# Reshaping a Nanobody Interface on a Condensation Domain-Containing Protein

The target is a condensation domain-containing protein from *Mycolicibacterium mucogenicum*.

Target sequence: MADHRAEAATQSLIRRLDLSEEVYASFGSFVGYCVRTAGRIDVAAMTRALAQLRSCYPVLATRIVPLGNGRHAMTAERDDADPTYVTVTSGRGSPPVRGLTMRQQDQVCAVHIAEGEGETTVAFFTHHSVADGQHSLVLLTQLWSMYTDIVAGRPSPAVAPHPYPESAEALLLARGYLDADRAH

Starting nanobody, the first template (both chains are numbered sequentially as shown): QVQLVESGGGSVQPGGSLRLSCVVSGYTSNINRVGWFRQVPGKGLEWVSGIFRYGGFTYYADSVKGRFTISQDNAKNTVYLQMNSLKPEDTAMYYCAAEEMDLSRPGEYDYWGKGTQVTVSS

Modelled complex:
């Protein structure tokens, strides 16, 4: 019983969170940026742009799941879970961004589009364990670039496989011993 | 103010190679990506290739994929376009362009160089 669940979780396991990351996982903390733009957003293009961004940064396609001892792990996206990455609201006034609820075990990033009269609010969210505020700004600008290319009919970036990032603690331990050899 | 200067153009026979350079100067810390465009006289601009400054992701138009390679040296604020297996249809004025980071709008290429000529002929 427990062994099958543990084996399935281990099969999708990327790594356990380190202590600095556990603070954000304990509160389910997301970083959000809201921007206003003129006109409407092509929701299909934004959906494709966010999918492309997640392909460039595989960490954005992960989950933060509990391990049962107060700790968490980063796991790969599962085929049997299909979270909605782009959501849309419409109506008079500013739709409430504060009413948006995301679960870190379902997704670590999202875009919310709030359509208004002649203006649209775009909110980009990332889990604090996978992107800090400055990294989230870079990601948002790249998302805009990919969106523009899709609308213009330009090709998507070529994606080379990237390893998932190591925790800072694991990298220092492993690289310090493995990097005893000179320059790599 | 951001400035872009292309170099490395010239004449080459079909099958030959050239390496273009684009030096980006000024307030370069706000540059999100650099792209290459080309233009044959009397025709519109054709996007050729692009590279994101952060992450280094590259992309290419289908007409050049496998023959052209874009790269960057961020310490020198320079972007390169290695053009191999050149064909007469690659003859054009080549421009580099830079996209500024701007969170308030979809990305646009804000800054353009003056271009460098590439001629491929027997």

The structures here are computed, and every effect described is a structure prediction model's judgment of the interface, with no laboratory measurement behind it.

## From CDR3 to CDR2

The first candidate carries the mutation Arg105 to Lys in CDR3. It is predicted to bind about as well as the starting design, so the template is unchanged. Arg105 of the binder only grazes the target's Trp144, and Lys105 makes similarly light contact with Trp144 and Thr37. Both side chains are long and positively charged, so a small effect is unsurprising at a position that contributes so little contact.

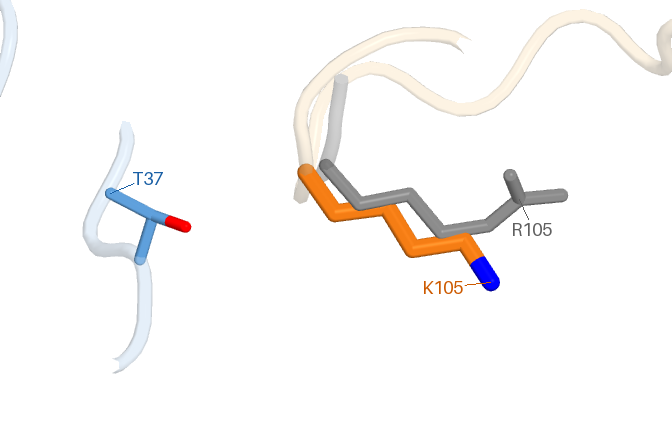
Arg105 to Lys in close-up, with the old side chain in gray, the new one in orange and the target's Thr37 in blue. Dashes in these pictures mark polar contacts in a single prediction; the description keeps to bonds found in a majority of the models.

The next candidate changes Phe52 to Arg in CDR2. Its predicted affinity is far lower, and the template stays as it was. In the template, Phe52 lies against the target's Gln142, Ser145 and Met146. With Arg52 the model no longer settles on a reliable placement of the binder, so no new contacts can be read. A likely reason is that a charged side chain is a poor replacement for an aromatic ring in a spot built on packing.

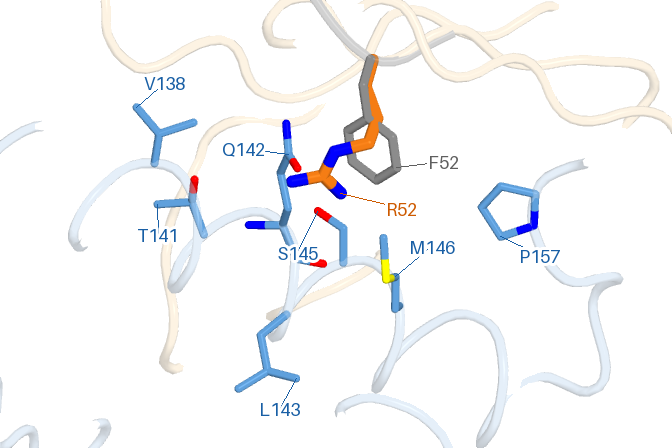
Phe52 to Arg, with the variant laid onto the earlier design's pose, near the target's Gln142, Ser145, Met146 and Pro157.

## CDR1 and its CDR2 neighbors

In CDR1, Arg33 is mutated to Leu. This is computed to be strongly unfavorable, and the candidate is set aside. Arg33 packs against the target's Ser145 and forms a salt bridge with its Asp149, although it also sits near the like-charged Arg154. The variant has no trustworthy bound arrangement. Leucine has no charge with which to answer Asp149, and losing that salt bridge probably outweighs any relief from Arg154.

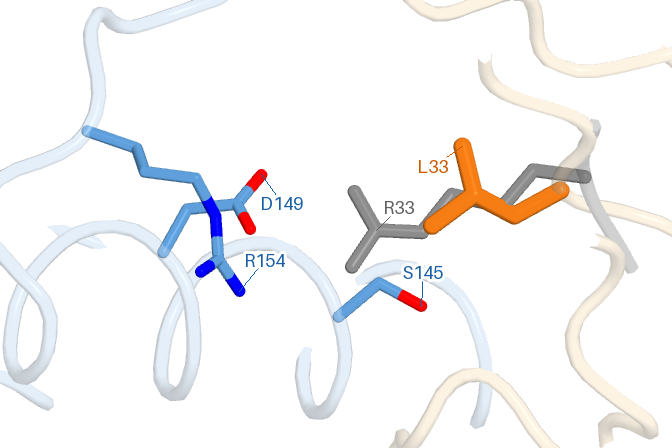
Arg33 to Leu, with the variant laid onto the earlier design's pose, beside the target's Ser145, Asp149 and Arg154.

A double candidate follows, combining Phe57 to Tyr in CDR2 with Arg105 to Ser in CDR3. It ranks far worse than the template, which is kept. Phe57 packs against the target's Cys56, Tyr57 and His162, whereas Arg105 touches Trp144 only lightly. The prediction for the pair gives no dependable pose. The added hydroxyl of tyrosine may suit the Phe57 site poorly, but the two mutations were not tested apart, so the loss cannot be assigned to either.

==

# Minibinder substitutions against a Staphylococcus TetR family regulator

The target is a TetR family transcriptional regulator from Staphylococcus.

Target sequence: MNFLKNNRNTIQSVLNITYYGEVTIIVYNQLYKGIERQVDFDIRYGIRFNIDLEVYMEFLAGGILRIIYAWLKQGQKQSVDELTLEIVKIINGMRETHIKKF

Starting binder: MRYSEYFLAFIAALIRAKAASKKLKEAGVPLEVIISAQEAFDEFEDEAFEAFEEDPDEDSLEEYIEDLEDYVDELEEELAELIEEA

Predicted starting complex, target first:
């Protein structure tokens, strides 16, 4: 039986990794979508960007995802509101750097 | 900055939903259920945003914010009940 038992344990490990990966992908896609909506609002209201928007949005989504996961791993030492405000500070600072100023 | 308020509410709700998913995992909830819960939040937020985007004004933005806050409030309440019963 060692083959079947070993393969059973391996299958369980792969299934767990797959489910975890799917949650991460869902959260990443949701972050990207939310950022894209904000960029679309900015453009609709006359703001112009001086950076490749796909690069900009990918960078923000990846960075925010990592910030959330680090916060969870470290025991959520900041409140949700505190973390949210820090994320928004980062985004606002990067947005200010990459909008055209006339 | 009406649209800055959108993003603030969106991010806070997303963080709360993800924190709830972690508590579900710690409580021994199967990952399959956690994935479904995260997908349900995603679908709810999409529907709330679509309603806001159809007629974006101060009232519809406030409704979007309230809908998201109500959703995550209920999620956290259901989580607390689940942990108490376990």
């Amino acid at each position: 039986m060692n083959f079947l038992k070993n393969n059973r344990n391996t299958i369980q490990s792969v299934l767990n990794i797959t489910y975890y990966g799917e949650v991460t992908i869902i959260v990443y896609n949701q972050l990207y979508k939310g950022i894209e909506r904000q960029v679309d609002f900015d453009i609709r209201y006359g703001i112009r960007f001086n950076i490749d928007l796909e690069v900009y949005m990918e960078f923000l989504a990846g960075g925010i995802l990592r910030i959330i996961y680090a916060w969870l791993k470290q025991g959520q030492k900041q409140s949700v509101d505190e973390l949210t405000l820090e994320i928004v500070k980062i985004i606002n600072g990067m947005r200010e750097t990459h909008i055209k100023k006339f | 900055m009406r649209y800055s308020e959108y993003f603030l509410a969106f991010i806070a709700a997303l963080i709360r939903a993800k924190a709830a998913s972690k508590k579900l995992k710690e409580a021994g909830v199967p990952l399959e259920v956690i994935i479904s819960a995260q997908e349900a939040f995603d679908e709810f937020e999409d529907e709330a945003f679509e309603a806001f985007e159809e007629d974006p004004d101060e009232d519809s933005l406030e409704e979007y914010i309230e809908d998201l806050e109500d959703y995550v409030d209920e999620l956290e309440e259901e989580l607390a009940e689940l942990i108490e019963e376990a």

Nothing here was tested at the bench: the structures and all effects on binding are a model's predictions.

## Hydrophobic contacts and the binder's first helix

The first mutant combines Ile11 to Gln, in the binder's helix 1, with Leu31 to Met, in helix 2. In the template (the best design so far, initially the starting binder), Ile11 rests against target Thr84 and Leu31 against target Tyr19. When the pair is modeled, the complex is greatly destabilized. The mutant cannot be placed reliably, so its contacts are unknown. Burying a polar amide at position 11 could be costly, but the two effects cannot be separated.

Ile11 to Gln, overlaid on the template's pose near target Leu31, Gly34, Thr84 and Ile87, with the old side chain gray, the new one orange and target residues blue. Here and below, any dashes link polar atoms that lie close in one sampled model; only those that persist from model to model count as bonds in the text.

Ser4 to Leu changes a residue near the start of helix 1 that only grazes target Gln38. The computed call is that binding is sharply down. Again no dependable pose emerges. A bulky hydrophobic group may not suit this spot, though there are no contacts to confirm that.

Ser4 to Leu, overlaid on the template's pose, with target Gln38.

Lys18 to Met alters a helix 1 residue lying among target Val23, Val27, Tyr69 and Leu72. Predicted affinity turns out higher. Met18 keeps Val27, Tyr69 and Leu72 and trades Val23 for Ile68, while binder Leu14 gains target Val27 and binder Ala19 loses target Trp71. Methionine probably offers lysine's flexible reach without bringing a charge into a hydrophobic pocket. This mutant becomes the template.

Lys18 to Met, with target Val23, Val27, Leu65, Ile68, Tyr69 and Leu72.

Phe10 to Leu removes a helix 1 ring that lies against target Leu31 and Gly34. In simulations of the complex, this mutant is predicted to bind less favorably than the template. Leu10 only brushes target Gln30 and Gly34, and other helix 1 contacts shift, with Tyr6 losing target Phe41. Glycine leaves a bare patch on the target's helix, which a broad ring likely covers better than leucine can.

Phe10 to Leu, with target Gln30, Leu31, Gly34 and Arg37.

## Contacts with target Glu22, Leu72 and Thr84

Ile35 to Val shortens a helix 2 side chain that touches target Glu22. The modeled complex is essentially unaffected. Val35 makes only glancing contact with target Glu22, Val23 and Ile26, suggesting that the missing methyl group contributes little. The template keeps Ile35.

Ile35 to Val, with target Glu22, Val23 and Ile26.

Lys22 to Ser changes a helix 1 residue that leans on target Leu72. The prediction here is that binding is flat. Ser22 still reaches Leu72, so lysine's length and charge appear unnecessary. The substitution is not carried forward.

▶ Activity
Using the listing above, return word for word each line from the one that has "Ile35 to Val, with" through the one that has "Lys22 to Ser", and no line outside that range.

▶ Response area
Ile35 to Val, with target Glu22, Val23 and Ile26.

Lys22 to Ser changes a helix 1 residue that leans on target Leu72. The prediction here is that binding is flat. Ser22 still reaches Leu72, so lysine's length and charge appear unnecessary. The substitution is not carried forward.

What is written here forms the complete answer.